Zeus, volendo castigare l’uomo senza distruggerlo, lo tagliò in due. Da allora ciascun uomo è il simbolo di un uomo, la metà che cerca l’altra metà, ossia il simbolo corrispondente.
PLATONE
Nell’antica Grecia si era soliti tagliare in due un anello, una moneta, un bracciale o un oggetto prezioso e dame una metà a un amico o una persona cara: queste metà, conservate dai due soggetti, permettevano ai discendenti di riconoscersi come legati da una sorta di vincolo generazionale. È da questo uso che il grande filosofo greco Platone (427-347 a.C.), nella sua opera Simposio, parte per sviluppare una riflessione sull’uomo e sulla frattura profonda che è alla sua origine.

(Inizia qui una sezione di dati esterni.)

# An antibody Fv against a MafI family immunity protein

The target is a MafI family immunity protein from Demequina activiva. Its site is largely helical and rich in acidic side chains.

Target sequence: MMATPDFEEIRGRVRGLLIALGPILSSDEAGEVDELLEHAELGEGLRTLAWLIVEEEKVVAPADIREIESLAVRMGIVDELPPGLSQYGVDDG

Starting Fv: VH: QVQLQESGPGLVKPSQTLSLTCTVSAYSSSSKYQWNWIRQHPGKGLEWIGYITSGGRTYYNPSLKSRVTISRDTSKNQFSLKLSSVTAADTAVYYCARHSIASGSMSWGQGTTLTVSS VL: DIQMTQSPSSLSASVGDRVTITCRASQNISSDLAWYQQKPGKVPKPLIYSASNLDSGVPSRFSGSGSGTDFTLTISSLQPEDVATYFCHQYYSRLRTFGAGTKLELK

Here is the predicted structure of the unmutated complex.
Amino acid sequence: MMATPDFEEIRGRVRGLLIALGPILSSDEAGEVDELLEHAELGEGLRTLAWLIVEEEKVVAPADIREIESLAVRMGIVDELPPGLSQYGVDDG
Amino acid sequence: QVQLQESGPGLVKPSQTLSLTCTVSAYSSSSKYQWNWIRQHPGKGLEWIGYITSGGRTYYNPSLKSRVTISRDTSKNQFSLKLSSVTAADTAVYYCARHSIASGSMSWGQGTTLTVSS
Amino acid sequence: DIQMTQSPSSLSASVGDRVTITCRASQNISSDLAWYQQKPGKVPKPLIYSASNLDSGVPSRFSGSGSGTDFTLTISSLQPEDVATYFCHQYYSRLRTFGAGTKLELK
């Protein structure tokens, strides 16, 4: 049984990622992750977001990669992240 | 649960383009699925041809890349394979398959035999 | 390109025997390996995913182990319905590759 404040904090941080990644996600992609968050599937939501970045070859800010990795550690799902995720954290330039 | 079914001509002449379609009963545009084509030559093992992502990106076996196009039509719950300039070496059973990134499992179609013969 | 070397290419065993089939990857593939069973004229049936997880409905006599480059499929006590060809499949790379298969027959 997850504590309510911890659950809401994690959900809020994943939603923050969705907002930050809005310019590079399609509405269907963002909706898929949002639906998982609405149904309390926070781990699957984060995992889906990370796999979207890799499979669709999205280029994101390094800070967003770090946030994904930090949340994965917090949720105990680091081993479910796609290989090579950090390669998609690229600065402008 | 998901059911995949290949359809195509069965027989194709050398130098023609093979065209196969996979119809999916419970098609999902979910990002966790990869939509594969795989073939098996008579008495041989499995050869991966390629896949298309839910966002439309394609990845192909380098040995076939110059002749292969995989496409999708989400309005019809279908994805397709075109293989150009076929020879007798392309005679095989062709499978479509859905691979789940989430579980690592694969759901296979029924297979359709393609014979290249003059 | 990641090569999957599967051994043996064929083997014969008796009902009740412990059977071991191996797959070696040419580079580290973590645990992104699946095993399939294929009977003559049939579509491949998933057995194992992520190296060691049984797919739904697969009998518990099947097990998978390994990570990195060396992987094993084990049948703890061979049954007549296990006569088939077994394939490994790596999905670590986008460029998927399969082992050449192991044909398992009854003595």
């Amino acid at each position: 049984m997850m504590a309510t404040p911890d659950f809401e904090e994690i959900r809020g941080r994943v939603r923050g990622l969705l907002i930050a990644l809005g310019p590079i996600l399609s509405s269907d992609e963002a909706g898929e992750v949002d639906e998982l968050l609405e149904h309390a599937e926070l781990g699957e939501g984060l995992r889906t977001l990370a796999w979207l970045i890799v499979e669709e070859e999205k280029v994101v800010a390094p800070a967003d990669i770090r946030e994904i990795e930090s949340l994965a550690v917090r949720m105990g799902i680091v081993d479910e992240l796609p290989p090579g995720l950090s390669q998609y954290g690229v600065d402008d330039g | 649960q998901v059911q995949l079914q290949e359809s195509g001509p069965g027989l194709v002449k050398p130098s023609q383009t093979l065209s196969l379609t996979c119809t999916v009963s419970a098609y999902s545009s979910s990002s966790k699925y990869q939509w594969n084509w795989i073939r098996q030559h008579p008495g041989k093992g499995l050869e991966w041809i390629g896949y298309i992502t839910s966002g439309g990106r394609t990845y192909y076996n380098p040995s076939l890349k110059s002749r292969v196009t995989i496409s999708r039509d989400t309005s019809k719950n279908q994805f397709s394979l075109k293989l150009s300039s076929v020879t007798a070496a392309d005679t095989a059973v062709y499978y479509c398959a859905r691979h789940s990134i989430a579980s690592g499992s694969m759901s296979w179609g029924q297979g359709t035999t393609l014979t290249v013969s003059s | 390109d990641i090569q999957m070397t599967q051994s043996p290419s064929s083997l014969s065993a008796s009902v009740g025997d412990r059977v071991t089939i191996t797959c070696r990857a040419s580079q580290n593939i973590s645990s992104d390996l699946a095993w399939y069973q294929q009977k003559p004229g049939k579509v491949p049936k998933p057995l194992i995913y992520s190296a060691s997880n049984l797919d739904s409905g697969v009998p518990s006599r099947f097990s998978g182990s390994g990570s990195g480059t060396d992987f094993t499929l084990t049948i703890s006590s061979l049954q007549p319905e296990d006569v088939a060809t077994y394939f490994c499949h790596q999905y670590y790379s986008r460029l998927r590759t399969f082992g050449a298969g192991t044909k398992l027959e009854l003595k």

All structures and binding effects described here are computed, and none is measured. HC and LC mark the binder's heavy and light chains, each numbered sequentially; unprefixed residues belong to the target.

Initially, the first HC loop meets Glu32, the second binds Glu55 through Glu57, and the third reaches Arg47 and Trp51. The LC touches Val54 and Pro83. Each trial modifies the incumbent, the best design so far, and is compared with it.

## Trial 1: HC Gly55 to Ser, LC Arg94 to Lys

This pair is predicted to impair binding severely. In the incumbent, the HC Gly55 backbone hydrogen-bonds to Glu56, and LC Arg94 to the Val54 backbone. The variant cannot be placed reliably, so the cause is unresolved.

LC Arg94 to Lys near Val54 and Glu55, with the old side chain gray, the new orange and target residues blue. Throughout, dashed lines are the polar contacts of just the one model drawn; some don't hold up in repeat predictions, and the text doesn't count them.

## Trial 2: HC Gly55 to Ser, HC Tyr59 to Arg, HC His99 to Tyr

Egli è un essere incompleto, tagliato a metà, ed è per questo che avverte fortemente la necessità della ricerca dell’altra metà perduta. Nasce da qui l’urgenza della relazione col proprio simile, anzi, come si è soliti dire, dell’incontro con l’anima gemella.
Platone usa il termine «simbolo» per indicare questa situazione della creatura umana. Il vocabolo nella sua etimologia greca significa «mettere insieme» ciò che è separato e quindi suppone proprio la ricerca di quella metà mancante per ritrovare l’unità smarrita.
In tutta la nostra esistenza diamo valori «simbolici» alle cose, cioè le rimandiamo a un’altra dimensione più alta per scoprire alla fine l’armonia che è andata perduta. Naturalmente con tutte le distanze e diversità, potremmo dire che analogo è il discorso cristiano sul «peccato d’originale»: è una frattura che crea disarmonia tra uomo e Dio, tra uomo e il prossimo, tra uomo e mondo.
Siamo insoddisfatti perché profondamente feriti, con la libertà squassata, con l’illusione di «essere come Dio», ritrovandoci invece imperfetti e peccatori. Ecco, allora, la necessità di ricucire lo strappo con Dio, con gli altri e col creato, e la grazia divina ci sostiene in questa rinascita a creature nuove e unitarie.